イリアスは元々争い事を好まず、理知的で温和な性格であったが、自らと仲間達を守る為に立ち上がった。
そしてイリアス対、他種族という圧倒的に不利な図式、ルキリアが画策した通りの形で戦争が始まり、イリアスは滅ぼされた。その後ルキリアが世界を統治し、現在も国王とその皇族、貴族として輝かしい地位と権力を欲しいままにしている。
一方生き残ったごく僅かなイリアスは、つい十八年前まで奴隷としての暮らしを強いられていた。ルキリアが開発した、イリアスの『力』を無効化させる特殊な鉱物で作った首輪を嵌められ、一カ所に集められ強制労働させられていたのだ。
その暗黒の時代に終止符を打ったのが、リィンの父と母を中心とした若きイリアスの青年達であった。
強く優しく明るかった母。リィンにとって一番の尊敬する人であり愛すべき人。それはまた他のイリアス族にとっても同じ事である。今なお解放の女神として語り継がれている。
そして父のティルガも偉大な人物であったと、ゼストが眩しそうに語っていたのを思い出す。二人は皆の憧れであったと。
そのゼストも、リィンの目の前で弱々しい呼吸をしながら眠っている。父のティルガはその命をもって自由への扉を開き、母シルヴィが人々をその扉の先へ導いた。しかし母はその後に帝国政府から罪人の汚名を着せられ、あの襲撃の日以来どうなったのかさえ分かっていない。
そしてこの現在でも、奴隷であった過去にこだわり、人々は心優しきイリアス族を拒絶し続けているのだ。
許せない。
レーヌ族もアルム族も、この国にいて、イリアス族の迫害に加担している者達。見て見ぬふりをする者達。
何よりも憎いのは帝国政府であり、ルキリア皇族だ。
ゼストや他のイリアス族は決して復讐は望んでいなかった。そこからは何も生まれず、更なる深い悲しみが待つだけだから、と。しかしリィンは心の奥底で、黒い憎しみの炎を燃やし続けていたのだ。

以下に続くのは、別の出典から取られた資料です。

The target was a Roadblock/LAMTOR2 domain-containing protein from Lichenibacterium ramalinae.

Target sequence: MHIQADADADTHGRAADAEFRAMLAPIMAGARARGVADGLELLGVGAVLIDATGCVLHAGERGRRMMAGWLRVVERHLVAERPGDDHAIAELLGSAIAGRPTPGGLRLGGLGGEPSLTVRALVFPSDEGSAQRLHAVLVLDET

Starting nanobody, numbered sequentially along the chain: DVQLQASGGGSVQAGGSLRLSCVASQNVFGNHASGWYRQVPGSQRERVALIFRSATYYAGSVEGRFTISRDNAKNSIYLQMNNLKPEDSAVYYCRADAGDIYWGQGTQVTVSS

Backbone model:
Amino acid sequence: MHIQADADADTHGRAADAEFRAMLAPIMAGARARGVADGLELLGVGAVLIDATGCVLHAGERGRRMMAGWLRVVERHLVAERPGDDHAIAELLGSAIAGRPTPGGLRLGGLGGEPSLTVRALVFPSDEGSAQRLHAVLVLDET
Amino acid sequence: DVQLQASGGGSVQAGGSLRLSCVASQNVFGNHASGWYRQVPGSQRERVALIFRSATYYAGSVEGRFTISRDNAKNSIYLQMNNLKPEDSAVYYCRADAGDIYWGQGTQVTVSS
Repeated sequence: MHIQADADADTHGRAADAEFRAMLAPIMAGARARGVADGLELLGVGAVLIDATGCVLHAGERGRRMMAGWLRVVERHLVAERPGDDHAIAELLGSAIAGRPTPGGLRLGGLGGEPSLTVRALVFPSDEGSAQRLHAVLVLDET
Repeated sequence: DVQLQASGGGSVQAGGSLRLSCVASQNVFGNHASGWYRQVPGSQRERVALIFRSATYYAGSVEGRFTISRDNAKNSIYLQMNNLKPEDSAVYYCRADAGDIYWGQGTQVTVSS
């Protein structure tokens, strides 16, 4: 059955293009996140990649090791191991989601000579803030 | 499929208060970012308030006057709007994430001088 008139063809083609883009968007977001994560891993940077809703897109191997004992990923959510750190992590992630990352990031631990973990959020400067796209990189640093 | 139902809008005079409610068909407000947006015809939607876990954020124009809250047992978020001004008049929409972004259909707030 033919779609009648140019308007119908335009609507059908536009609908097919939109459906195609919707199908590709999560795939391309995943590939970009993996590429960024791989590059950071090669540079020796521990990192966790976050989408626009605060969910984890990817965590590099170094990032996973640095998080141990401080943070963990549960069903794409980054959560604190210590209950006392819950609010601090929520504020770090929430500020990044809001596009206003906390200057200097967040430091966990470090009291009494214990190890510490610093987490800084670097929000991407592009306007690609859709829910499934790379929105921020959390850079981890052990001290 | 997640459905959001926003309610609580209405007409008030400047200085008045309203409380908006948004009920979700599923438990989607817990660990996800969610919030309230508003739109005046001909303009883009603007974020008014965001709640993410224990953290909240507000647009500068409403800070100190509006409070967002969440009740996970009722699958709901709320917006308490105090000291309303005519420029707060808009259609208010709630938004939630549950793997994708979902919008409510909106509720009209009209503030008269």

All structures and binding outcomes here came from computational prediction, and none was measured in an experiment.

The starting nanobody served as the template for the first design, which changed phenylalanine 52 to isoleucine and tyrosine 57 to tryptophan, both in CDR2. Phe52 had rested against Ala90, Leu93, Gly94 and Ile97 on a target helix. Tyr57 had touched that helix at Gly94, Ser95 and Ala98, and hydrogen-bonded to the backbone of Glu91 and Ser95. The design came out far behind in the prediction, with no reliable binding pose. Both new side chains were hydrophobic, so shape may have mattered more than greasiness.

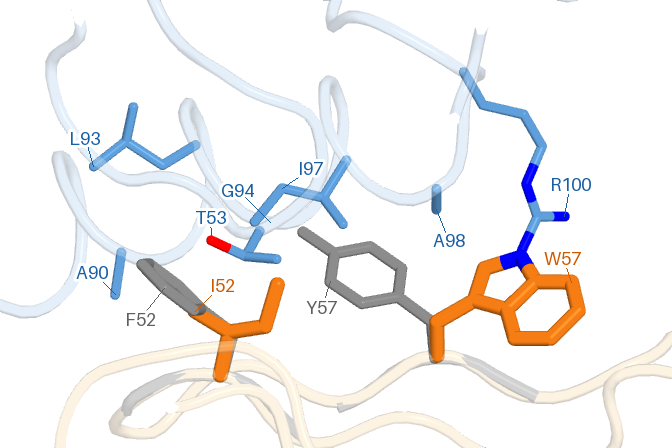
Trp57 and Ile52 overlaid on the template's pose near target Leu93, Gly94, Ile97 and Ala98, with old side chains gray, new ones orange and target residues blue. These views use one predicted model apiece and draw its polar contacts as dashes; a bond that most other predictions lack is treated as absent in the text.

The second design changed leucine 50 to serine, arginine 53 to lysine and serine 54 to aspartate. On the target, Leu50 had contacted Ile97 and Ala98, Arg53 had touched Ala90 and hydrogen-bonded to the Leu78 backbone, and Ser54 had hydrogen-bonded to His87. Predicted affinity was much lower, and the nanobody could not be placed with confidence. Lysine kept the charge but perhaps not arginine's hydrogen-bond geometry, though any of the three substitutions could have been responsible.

何故、種族の違いだけで、こうも迫害されなければならないのか。一体何をしたというのか。何もしなくても罪人扱いされるイリアス族。これを許して良いはずがないのだ。
全ては帝国政府の出した警戒令が元凶である。
奴隷解放後に人権を得たはずのイリアス族であったが、帝国政府がイリアス族は凶暴で危険な種族であるという警戒令を発布し、事あるごとに人々を煽動してきたのだ。その帝国政府の管轄下で帝国軍が我がもの顔で横行している。そしてその全ての権力を握るのがルキリア国王と、その皇族達である。百年たった今でも図式は少しも変っていないではないか。
許さない。僕の愛する人達を死に追いやったルキリアを。
絶対に許さない。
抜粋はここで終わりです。